- _WHAT YOU WILL DO_: Only the lines from the beginning of the data below through the line containing "The two are" belong in the response, each copied exactly.

Data records
☆ ☆ ☆ ☆ ☆
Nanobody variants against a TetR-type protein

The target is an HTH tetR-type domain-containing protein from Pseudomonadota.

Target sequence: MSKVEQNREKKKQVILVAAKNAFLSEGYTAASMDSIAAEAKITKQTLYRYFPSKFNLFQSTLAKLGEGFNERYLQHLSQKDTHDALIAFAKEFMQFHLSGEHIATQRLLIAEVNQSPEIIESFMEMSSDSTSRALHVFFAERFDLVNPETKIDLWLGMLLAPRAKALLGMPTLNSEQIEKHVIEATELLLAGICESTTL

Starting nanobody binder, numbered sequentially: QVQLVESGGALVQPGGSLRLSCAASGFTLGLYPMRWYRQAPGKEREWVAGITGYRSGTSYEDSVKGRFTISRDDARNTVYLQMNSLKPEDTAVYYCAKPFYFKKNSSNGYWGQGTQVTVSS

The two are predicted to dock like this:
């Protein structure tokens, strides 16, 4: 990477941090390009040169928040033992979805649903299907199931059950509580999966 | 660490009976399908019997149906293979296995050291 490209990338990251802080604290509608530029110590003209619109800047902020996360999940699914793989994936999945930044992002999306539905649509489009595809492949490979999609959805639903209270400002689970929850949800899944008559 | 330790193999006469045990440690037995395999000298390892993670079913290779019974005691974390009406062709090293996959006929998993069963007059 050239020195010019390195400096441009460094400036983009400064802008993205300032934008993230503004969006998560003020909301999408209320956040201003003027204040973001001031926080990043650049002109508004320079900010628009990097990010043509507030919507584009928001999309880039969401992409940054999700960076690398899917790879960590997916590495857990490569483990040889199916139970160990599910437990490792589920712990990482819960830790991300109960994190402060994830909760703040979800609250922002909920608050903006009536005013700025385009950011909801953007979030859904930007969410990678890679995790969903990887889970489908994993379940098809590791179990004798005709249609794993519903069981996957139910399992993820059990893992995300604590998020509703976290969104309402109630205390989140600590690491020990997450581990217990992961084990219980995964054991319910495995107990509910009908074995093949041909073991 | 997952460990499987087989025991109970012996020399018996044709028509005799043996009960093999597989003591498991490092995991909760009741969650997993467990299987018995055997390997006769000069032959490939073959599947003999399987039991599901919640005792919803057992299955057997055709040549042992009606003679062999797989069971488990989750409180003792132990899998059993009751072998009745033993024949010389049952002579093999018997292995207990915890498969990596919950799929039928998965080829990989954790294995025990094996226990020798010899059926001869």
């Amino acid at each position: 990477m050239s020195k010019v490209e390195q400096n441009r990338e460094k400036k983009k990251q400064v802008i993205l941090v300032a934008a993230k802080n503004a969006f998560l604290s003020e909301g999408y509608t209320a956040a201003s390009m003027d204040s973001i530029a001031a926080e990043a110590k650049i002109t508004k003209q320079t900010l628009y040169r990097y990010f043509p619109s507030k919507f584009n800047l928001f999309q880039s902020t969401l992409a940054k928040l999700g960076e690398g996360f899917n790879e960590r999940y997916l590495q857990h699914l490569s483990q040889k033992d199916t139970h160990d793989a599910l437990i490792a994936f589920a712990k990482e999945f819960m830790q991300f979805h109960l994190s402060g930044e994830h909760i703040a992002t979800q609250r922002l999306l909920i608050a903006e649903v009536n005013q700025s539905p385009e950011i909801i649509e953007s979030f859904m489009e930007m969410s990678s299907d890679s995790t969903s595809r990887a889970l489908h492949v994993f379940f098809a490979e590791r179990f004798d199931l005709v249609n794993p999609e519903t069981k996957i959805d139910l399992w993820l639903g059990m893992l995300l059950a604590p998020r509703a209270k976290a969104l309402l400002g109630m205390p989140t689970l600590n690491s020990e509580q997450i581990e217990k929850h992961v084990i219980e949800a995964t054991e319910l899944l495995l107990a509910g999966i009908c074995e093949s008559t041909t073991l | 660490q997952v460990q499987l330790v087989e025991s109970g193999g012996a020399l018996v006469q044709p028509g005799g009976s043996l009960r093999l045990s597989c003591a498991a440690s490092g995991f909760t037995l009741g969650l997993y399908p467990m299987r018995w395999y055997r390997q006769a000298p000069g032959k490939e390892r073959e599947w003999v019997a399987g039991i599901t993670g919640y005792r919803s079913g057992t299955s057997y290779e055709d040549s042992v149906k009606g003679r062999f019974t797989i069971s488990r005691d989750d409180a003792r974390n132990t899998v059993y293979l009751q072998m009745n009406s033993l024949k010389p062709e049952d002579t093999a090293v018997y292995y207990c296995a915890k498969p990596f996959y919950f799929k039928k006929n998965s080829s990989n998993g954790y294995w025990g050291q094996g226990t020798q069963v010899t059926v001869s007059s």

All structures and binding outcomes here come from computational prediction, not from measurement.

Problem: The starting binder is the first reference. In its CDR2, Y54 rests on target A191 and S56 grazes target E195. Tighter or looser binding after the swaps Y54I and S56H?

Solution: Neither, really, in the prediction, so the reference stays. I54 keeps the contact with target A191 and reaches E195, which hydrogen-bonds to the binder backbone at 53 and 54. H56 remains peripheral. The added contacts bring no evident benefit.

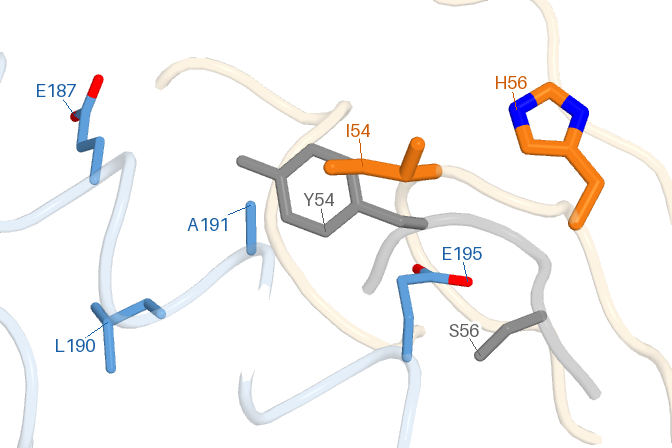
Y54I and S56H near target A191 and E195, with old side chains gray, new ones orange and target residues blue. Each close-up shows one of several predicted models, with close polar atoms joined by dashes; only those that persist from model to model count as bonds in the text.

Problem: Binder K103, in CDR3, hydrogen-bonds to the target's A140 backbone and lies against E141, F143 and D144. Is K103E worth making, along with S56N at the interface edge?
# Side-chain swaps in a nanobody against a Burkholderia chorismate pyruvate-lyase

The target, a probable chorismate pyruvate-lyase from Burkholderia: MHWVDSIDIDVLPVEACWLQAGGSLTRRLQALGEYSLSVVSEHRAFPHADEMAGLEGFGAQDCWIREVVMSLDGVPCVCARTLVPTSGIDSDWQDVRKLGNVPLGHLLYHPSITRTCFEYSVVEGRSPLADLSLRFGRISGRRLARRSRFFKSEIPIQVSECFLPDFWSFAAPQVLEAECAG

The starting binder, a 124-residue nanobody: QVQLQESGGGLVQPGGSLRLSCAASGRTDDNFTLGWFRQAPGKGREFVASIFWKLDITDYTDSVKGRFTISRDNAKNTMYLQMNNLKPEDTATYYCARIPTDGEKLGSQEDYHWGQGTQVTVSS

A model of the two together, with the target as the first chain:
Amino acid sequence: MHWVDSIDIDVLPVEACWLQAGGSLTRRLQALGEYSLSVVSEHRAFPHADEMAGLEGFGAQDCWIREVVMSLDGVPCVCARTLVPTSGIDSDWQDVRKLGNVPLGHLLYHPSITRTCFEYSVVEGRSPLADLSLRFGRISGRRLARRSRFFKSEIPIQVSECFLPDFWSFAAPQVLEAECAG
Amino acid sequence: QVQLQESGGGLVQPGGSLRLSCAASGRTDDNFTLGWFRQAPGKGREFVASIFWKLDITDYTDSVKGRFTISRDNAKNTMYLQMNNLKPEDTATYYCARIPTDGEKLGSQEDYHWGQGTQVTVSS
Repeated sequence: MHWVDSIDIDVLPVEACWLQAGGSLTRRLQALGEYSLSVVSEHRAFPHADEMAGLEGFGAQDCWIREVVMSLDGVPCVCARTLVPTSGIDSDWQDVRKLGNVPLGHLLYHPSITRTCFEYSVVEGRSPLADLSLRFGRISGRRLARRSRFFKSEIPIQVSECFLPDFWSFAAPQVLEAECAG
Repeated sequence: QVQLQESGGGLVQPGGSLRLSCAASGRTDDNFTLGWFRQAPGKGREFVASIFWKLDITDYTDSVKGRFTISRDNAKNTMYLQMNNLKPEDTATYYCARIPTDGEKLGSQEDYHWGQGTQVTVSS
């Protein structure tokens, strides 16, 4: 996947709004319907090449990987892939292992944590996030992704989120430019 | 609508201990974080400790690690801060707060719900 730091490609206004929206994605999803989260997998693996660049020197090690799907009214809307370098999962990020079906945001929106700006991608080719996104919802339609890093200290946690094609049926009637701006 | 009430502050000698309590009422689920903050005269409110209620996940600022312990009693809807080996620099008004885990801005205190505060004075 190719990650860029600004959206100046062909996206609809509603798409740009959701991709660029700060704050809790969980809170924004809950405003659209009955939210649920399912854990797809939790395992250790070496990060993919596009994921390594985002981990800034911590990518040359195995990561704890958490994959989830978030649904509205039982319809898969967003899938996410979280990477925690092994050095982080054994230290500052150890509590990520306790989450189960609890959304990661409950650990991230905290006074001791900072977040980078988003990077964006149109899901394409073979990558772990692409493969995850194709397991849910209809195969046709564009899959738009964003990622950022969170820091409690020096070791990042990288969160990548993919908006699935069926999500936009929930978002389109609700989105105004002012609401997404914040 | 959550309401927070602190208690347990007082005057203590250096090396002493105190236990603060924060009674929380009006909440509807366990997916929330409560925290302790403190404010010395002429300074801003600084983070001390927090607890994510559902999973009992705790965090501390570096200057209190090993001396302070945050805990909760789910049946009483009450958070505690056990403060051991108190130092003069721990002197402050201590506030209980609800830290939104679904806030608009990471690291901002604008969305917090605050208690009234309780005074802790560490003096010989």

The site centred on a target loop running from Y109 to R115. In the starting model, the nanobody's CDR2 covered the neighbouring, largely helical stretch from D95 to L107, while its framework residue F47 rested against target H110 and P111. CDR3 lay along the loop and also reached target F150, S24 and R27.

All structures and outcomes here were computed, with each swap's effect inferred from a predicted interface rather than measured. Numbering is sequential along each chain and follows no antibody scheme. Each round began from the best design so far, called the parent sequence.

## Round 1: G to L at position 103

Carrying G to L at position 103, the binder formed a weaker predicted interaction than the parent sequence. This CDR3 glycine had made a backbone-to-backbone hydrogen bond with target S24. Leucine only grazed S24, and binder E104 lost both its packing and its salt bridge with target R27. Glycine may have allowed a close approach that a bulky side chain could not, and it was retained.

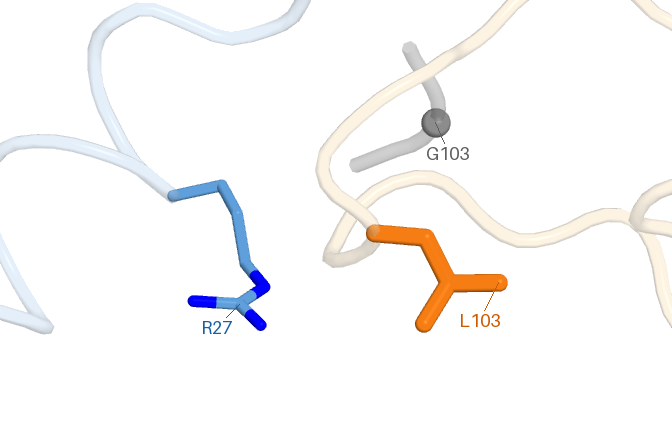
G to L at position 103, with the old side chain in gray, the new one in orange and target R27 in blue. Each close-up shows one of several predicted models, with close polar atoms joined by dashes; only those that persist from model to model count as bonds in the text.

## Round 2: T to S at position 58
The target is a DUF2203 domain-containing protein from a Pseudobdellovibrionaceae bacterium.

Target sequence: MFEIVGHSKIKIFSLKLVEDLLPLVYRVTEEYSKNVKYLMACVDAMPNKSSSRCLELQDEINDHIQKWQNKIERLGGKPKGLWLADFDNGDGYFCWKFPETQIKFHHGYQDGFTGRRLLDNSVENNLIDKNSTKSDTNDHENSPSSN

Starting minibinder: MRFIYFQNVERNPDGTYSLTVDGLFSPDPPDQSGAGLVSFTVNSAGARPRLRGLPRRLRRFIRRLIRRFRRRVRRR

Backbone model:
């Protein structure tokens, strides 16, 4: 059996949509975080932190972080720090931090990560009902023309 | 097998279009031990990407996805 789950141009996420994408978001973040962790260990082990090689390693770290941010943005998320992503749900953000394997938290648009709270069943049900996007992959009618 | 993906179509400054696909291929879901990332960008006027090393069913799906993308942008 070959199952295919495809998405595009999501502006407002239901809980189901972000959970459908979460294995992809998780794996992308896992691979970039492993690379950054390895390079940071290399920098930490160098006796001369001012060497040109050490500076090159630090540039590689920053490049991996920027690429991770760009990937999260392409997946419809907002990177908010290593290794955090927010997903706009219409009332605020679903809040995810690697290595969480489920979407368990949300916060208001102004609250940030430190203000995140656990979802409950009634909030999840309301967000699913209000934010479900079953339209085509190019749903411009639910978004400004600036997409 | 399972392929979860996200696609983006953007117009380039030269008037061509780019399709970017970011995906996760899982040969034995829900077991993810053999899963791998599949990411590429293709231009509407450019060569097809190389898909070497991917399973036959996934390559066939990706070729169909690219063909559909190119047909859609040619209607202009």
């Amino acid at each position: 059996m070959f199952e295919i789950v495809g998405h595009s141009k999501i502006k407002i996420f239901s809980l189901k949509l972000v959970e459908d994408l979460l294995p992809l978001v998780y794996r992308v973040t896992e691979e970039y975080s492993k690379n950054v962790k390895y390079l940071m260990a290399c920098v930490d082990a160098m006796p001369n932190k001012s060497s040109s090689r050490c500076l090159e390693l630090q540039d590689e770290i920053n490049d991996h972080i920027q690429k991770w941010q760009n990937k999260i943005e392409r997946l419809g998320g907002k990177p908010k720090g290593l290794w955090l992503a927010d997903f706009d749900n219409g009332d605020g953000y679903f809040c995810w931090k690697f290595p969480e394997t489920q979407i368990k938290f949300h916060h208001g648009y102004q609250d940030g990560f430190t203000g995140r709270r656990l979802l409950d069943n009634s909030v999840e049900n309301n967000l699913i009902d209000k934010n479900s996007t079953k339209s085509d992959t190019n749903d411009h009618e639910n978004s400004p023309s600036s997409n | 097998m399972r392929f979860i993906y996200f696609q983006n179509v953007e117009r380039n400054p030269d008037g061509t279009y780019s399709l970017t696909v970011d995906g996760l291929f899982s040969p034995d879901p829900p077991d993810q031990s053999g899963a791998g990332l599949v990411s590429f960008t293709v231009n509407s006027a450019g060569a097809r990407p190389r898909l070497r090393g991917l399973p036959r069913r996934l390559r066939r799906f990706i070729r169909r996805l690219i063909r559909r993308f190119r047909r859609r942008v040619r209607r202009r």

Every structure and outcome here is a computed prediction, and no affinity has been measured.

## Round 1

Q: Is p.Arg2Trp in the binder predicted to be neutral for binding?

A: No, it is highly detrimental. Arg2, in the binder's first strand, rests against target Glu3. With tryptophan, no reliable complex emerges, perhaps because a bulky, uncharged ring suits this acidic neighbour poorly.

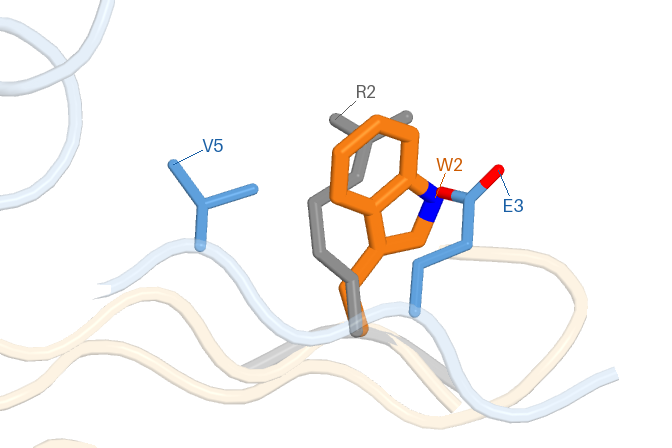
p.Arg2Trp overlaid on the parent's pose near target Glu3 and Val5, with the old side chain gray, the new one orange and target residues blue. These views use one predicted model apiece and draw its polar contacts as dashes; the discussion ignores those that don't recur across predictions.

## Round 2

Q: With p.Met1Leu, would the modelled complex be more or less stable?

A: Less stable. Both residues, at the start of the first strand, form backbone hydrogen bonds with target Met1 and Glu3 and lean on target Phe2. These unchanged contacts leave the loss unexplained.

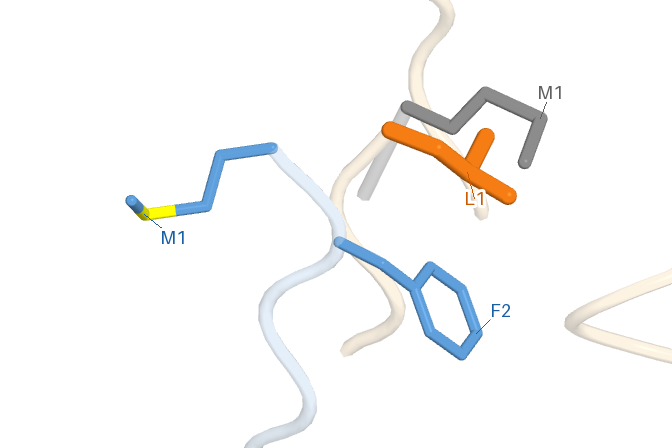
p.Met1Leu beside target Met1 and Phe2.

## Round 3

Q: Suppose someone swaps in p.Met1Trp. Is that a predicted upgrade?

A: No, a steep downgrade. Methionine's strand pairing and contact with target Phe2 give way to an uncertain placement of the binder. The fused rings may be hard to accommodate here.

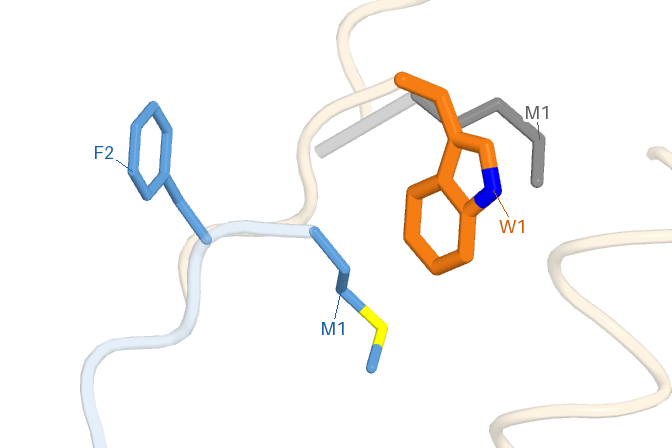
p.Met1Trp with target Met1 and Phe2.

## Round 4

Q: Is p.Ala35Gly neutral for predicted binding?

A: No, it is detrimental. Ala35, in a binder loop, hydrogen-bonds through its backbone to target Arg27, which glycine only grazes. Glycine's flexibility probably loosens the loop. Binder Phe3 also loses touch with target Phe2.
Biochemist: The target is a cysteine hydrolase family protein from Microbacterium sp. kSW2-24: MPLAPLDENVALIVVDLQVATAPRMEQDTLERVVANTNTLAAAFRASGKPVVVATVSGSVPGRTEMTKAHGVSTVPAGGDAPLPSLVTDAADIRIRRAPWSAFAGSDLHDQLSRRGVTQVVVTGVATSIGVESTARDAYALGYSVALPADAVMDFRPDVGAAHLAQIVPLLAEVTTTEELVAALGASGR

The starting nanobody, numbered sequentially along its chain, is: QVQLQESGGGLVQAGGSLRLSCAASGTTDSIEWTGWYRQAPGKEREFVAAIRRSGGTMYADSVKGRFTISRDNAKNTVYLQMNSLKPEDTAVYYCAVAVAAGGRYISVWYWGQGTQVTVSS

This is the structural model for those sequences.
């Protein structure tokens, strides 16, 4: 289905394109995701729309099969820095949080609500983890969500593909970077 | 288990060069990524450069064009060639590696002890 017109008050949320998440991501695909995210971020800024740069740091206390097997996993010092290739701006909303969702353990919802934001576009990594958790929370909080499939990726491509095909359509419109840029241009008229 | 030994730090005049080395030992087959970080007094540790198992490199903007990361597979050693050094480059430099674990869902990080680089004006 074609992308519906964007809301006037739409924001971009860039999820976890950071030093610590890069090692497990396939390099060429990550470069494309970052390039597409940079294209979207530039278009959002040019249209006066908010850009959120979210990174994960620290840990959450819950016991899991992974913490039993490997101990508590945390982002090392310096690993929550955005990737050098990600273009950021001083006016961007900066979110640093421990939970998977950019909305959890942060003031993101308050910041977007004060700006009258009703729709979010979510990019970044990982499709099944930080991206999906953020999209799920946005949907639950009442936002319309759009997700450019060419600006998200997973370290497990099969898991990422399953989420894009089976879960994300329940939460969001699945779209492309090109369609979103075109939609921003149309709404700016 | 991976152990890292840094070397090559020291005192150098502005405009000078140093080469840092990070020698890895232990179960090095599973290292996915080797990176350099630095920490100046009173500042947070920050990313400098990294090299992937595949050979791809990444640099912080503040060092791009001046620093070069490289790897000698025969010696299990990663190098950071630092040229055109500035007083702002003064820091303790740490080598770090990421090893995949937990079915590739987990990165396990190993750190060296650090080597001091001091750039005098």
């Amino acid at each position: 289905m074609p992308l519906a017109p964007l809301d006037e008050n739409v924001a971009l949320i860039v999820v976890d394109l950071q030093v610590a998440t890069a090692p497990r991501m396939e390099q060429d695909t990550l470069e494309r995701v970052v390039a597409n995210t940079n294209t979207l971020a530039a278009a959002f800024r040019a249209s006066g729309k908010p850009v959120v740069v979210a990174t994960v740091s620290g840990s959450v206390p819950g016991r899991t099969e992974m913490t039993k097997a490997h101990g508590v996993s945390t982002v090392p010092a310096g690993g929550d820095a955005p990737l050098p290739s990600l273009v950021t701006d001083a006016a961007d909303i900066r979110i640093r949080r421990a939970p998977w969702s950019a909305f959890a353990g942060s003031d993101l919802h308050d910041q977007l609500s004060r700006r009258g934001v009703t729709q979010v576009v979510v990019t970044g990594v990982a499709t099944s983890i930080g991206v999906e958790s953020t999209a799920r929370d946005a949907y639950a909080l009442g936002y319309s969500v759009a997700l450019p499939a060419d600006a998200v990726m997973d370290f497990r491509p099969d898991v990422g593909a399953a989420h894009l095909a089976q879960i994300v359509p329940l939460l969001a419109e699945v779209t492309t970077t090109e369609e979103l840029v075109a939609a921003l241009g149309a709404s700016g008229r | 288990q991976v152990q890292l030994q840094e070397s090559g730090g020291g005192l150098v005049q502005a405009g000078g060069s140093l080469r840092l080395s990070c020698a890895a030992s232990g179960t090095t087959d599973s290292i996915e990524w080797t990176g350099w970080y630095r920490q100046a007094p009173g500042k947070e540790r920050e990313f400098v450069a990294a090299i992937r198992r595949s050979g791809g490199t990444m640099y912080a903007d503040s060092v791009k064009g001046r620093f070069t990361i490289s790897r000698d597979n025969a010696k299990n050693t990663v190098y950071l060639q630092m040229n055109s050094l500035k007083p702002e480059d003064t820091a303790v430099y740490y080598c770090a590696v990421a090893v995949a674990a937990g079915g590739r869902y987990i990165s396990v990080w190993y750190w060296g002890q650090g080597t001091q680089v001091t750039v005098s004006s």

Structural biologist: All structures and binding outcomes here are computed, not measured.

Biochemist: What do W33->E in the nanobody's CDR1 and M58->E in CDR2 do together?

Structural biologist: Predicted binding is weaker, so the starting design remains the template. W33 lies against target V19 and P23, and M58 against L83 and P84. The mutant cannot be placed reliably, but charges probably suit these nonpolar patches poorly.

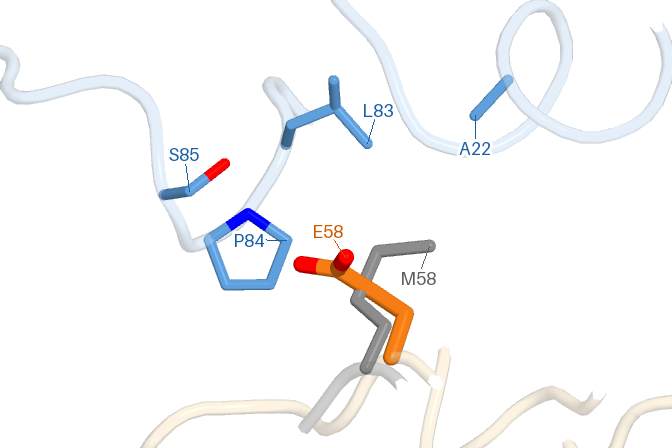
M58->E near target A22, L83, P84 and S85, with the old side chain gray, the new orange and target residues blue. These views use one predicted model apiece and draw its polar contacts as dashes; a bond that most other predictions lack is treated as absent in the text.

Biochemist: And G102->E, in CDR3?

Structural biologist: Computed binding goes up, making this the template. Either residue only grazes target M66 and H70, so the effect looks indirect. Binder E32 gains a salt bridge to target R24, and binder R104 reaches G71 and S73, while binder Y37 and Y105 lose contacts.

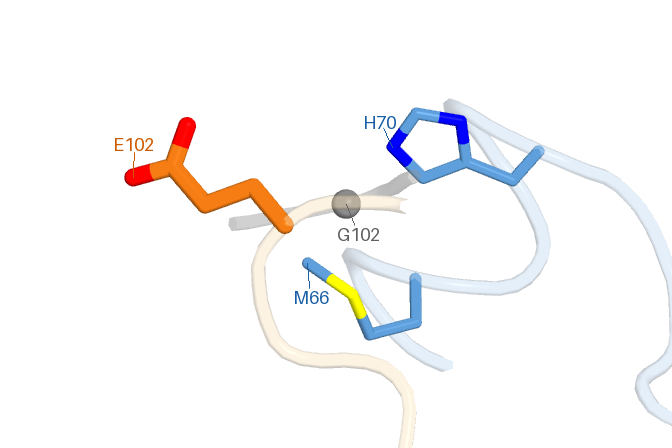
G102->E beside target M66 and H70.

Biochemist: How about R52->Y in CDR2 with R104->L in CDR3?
☆ ☆ ☆ ☆ ☆
- _RESPONSE BOX_:
Nanobody variants against a TetR-type protein

The target is an HTH tetR-type domain-containing protein from Pseudomonadota.

Target sequence: MSKVEQNREKKKQVILVAAKNAFLSEGYTAASMDSIAAEAKITKQTLYRYFPSKFNLFQSTLAKLGEGFNERYLQHLSQKDTHDALIAFAKEFMQFHLSGEHIATQRLLIAEVNQSPEIIESFMEMSSDSTSRALHVFFAERFDLVNPETKIDLWLGMLLAPRAKALLGMPTLNSEQIEKHVIEATELLLAGICESTTL

Starting nanobody binder, numbered sequentially: QVQLVESGGALVQPGGSLRLSCAASGFTLGLYPMRWYRQAPGKEREWVAGITGYRSGTSYEDSVKGRFTISRDDARNTVYLQMNSLKPEDTAVYYCAKPFYFKKNSSNGYWGQGTQVTVSS

The two are predicted to dock like this:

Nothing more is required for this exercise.